As specified in the RBMap headings for « Amount A » , RBMbr for « Amount B » , and RBMcs for « Amount C » , with DAGTVA there is no taxable profit that can be returned to a market jurisdiction before one could actually with accuracy quantify the profits made in each jurisdiction. This is what the DAGTVA transfer pricing calculation does, quantifying the profits generated locally.
It seems that we must first be concerned with having a simple consensual basis for calculating the profit made before tackling what should be shared between States. And in order to obtain this result, it is first necessary to know how a transfer price could be defined simply and which would give the information allowing, by way of logical consequence, to define the taxation which would be applied to the transaction. This is what will be presented to you in the Microsoft ® Excel speadsheet : egalisation_des_taxes.xls (preferably opened after download by saving the file on your computer) with the explanatory comments pages that define how a transfer price could be calculated with the resulting taxation, both for the MNE, but also in each State.
Afterwards, we must consider that wanting to obtain fiscal legal security by wanting to retrocede profits, of any kind, is not the problem or the business of an MNE, but that of a State which has perceived these benefits in the taxation.
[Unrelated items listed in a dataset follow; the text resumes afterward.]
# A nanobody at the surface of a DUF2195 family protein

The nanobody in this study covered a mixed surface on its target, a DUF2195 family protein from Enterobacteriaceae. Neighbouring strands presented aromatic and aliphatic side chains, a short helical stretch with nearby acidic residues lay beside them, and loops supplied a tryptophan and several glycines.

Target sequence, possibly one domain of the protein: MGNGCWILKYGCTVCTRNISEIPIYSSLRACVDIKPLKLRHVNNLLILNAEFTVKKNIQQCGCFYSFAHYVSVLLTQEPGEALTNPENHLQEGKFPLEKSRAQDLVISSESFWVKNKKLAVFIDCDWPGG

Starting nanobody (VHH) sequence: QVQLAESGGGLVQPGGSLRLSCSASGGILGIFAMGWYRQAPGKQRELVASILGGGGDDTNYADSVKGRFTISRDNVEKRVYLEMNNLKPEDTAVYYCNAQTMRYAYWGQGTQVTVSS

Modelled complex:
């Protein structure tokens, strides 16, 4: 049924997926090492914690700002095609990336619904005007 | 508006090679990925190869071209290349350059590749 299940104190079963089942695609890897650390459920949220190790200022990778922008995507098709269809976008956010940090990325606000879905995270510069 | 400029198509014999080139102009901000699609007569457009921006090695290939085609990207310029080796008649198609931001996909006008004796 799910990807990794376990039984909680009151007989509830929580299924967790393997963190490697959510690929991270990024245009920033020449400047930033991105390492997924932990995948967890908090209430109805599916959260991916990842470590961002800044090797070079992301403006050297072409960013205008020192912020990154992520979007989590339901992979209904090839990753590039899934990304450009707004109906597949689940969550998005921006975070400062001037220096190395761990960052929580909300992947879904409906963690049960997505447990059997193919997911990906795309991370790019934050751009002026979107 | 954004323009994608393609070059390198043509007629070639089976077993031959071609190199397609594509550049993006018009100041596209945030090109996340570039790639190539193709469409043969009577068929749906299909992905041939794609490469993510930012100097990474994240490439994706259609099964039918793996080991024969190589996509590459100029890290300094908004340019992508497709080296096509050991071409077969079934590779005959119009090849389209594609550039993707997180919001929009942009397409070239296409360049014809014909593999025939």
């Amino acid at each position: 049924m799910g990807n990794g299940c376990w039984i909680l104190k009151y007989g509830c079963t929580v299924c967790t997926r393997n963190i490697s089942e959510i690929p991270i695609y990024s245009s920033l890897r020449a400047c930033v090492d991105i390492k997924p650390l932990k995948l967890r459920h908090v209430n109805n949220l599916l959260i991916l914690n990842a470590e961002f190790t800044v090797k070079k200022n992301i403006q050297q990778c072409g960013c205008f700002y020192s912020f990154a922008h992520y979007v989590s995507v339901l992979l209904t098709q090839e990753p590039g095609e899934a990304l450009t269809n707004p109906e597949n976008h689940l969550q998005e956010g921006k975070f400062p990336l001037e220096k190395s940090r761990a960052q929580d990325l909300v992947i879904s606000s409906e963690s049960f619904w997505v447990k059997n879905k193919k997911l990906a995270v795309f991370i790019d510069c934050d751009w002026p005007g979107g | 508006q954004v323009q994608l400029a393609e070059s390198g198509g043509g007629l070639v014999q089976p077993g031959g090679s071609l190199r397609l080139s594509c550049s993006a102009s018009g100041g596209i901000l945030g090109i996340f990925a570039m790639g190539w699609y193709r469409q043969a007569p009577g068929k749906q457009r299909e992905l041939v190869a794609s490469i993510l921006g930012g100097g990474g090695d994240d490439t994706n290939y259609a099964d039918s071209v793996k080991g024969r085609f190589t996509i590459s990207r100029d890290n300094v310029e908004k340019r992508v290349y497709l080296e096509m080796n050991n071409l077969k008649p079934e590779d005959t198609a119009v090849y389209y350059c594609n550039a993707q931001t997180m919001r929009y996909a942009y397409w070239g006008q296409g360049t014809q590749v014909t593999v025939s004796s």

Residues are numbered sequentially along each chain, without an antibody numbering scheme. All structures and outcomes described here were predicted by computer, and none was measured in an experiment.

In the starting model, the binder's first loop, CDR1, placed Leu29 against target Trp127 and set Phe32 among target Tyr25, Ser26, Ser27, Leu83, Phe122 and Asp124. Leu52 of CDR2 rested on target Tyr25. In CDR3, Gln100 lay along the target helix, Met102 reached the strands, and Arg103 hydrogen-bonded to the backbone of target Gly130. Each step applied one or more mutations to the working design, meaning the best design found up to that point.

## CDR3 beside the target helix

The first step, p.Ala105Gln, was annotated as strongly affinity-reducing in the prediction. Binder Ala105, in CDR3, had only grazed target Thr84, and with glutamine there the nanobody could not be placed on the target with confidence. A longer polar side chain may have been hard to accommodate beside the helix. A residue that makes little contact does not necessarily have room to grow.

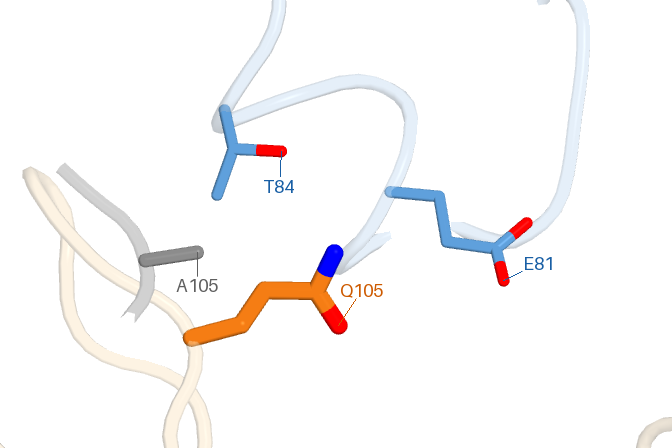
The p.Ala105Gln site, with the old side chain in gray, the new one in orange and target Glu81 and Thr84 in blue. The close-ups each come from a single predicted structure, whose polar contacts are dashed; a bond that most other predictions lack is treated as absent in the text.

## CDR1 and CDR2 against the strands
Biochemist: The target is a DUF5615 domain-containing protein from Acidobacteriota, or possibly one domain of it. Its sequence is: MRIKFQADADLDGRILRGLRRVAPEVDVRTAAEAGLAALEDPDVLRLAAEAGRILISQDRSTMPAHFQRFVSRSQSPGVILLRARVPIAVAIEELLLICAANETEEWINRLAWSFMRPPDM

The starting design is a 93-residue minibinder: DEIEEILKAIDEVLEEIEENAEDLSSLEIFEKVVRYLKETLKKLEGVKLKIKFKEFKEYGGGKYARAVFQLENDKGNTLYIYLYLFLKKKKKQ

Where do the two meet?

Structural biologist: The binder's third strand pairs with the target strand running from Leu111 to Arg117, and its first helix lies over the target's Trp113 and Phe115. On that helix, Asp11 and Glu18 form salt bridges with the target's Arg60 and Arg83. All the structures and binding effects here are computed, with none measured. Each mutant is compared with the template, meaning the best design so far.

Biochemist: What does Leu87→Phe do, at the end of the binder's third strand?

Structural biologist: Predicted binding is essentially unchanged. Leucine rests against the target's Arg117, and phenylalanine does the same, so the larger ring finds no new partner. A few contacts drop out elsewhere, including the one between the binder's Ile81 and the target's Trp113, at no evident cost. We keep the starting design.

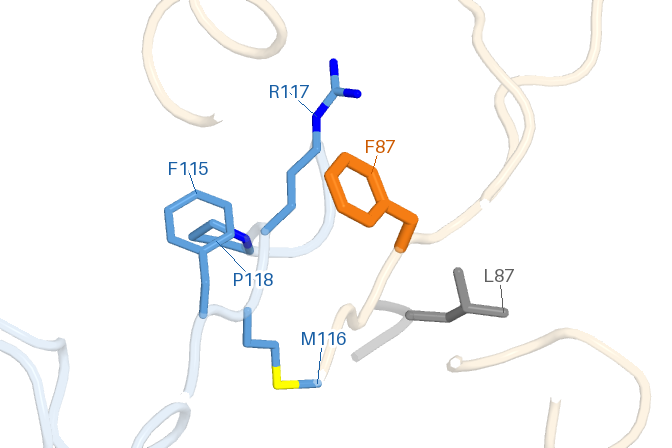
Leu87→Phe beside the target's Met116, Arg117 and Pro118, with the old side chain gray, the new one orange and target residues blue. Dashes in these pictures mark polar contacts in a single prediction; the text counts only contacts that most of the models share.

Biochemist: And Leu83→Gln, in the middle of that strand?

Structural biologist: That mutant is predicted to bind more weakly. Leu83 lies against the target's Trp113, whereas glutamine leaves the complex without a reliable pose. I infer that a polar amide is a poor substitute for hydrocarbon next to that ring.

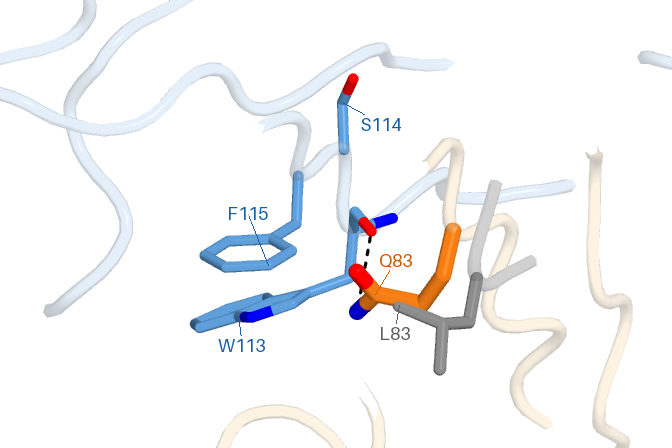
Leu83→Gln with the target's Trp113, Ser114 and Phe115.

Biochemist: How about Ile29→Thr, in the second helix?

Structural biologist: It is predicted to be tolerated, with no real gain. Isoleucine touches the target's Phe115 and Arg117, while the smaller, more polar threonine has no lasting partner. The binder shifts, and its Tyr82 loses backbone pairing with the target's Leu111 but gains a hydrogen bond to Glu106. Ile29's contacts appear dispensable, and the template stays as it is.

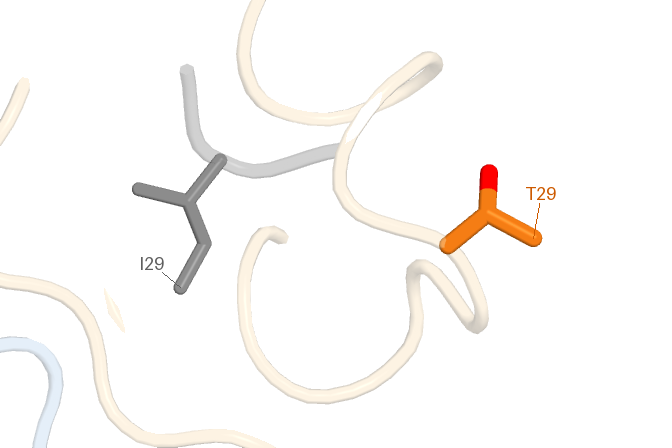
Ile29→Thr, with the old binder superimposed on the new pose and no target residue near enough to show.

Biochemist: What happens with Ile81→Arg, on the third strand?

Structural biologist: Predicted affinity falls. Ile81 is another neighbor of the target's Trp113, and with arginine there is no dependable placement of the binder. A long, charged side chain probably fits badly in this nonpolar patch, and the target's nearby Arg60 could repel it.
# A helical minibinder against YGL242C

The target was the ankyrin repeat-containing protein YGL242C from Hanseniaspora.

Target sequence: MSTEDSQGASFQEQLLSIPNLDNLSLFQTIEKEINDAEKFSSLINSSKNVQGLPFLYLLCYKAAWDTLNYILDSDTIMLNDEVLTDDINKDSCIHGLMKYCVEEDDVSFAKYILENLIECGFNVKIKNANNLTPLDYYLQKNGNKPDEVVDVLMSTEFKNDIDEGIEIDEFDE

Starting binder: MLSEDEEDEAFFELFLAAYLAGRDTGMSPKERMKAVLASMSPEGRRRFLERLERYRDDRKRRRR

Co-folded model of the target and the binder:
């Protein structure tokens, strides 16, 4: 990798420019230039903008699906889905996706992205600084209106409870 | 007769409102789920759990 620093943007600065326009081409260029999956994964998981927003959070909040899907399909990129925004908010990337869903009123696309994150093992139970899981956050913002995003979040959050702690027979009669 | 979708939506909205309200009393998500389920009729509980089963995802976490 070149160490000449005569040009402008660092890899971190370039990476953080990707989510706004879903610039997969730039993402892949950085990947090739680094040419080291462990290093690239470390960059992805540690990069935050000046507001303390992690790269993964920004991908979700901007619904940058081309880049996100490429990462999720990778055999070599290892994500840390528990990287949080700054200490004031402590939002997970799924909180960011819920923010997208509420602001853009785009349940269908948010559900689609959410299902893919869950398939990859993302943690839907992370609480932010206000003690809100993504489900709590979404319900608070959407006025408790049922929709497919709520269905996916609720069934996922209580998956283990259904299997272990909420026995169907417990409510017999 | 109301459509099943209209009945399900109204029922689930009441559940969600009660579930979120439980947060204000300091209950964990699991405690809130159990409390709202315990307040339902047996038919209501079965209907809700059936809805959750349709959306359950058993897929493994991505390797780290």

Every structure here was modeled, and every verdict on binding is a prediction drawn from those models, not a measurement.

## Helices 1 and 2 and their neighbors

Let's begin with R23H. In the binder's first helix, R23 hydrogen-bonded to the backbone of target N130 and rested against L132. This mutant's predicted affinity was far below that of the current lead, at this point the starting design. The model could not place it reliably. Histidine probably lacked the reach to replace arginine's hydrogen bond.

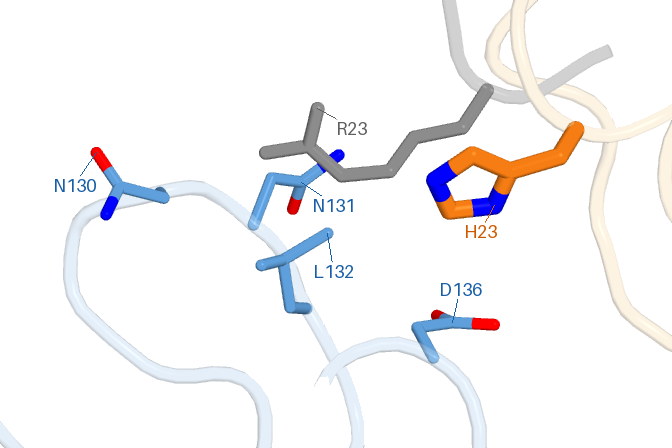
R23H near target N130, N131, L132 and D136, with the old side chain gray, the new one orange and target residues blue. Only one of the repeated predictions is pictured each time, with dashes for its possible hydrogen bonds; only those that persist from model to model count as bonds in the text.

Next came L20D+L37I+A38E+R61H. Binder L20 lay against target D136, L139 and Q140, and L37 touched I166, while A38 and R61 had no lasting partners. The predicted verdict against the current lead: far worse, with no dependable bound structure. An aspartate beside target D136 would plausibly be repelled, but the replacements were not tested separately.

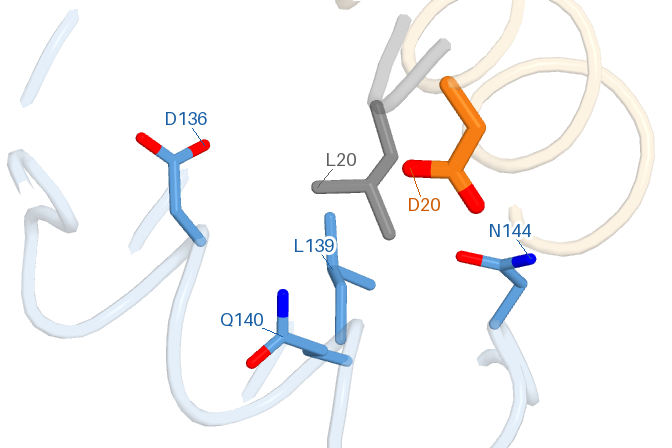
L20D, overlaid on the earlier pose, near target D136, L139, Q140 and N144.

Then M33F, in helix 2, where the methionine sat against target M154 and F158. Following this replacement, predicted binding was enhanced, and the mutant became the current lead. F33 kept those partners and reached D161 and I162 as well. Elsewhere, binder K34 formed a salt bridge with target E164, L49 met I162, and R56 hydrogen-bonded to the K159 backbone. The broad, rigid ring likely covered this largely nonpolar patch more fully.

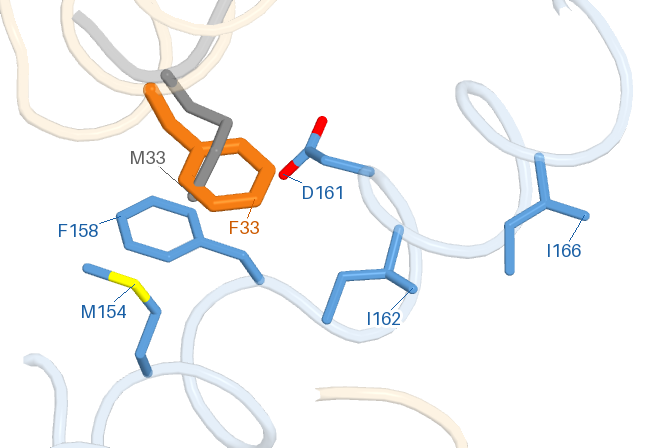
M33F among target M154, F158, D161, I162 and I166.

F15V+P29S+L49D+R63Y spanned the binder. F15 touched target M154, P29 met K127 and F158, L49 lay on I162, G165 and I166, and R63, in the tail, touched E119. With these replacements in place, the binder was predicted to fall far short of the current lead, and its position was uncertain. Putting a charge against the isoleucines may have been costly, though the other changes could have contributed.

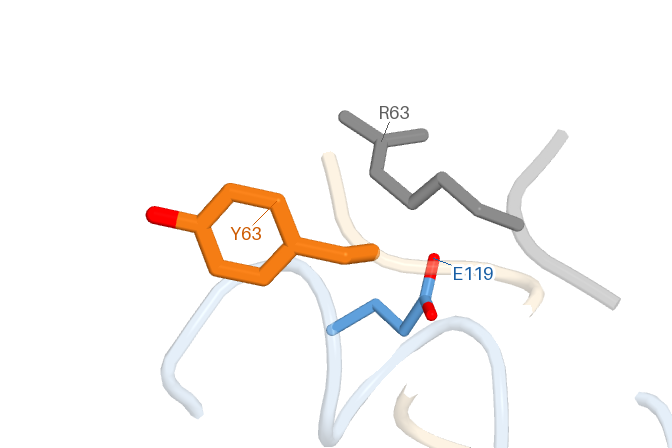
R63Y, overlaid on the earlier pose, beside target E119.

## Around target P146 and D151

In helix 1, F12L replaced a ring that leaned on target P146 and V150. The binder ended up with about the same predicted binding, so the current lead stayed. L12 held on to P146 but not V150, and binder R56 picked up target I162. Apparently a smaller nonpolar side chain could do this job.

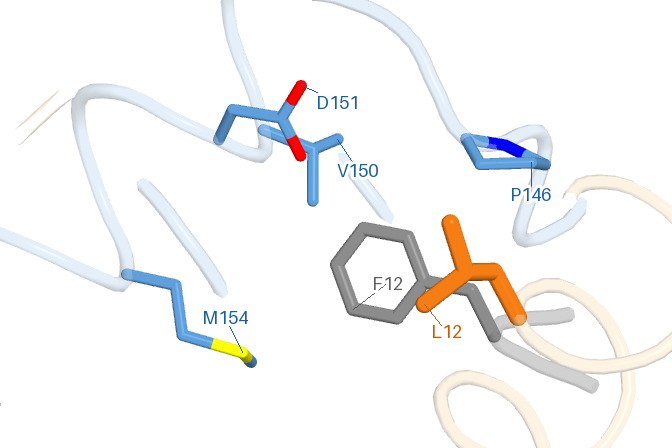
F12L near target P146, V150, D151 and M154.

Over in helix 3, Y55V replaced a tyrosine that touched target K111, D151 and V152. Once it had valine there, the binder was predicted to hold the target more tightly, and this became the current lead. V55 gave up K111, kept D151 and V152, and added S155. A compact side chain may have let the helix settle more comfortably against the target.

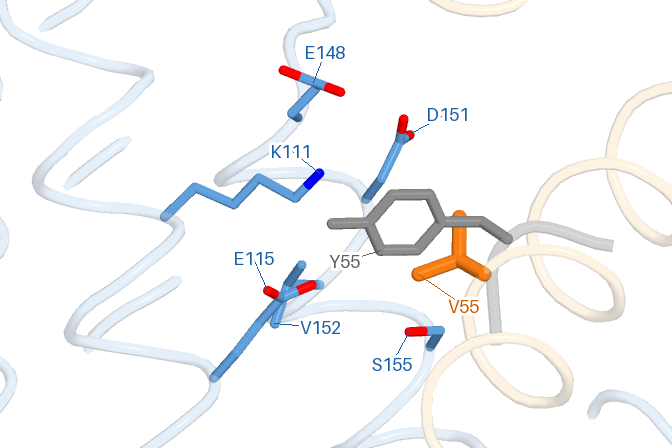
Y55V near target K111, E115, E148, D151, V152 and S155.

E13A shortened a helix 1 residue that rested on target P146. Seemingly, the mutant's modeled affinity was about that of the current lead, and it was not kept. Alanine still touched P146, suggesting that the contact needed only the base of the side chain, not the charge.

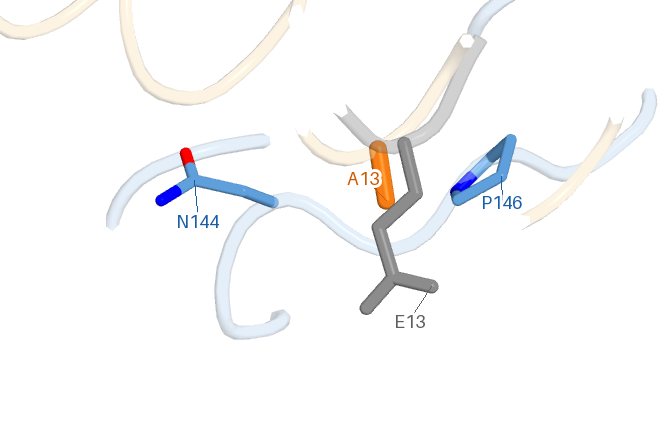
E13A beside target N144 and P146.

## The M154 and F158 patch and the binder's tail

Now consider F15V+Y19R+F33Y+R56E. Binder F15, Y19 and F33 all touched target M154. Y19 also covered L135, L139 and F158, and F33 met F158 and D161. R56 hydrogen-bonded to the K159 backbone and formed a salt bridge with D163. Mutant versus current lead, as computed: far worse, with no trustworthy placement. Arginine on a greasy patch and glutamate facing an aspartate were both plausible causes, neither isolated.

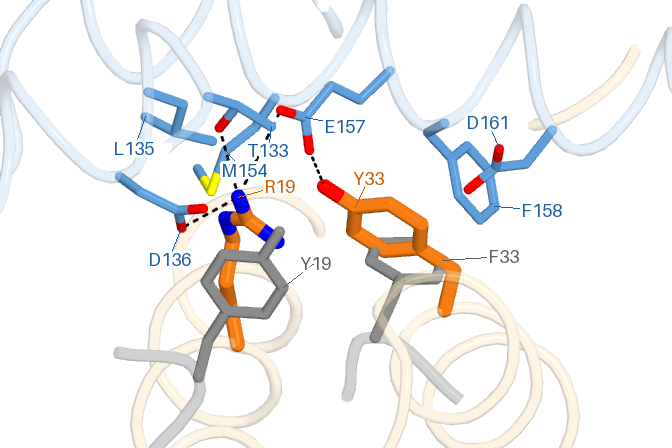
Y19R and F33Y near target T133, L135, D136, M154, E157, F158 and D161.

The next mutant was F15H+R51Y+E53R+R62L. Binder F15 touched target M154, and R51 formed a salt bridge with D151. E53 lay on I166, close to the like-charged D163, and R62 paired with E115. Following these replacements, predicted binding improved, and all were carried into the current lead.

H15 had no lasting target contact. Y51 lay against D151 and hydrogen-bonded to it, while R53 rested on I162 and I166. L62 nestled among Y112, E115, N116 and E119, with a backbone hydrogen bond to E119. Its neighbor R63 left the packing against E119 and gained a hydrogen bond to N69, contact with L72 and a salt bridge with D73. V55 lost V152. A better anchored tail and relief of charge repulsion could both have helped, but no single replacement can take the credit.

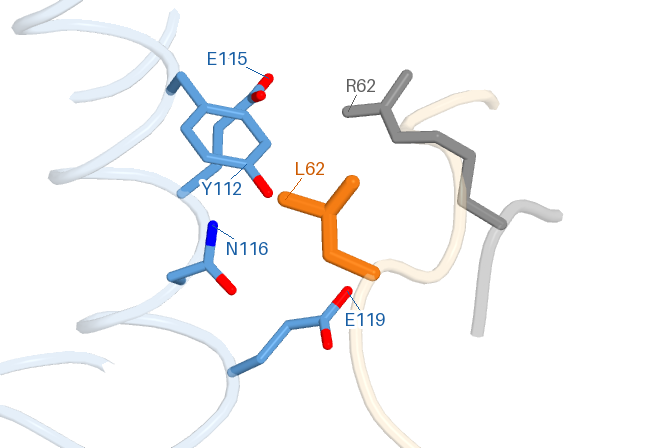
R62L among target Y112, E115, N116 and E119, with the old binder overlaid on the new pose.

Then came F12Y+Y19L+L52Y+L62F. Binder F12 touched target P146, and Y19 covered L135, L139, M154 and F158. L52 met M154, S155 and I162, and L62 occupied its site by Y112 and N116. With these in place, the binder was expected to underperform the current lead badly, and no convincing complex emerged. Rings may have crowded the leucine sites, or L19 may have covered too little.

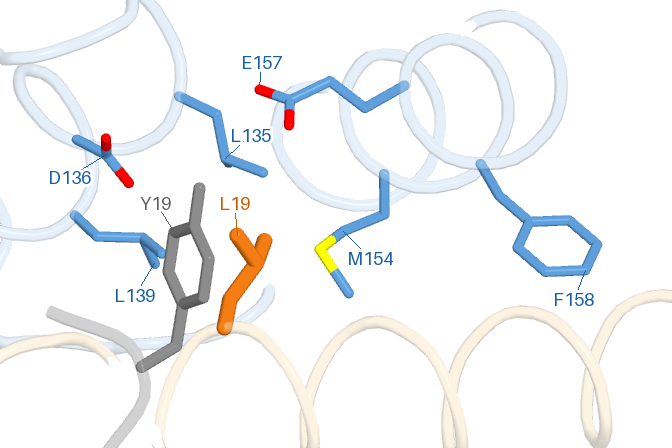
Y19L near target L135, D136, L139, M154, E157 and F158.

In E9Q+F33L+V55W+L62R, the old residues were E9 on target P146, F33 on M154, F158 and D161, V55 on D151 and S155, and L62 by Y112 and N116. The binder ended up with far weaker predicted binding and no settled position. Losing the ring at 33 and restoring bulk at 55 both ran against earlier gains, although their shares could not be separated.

It is for it to properly taxing enterprises carrying on its territory in order to repay all or part of its perceived benefits at destination a market State (because at the moment where the indirect taxation is defined at the end of the e-invoice and transmited with the IT statment, the monetary value of this taxation is already the property of the State which claim this taxation).
It is not the role of an MNE to return a taxation which is not its property in another jurisdiction. How and by what right would she do it?
Under these conditions, wanting to find an international agreement with 137 States which have divergent interests on the subject, then becomes a challenge and starting with these States, all in debt, which will refuse to return funds that they have already had. more ! It would be better to find an agreement approaching and improving the decision in United States on the WSTAX (modified DAGTVA) by bringing a standardization in United States which is not acquired today, as can be seen in the document the MTC where a part of states have chosen the narrow definition with treatment – direct collection / indirect payment by MPF (page 12) and the other roughly equal to a broad definition with direct – indirect processing / collection of payment where a business may not have access to the details of the sales transaction (page 13-15).
It is important to note, all thresholds or number of transactions which define the substential nexus and the taxation are suppressed in the DAGTVA process. This improvement concerning the Wayfair Law open the way to apply it at the first $ in the transaction made by the seller.
It could be argued that what has just been explained only applies, with Wayfair Sale Tax to the indirect taxation, however it is indeed the knowledge of this tax to be returned to the market State in the DAGTVA procedure which will provide knowledge of the turnover achieved by jurisdiction and MNE with the possibility, if it is justified, to return a part of the direct taxation made in the production’s country.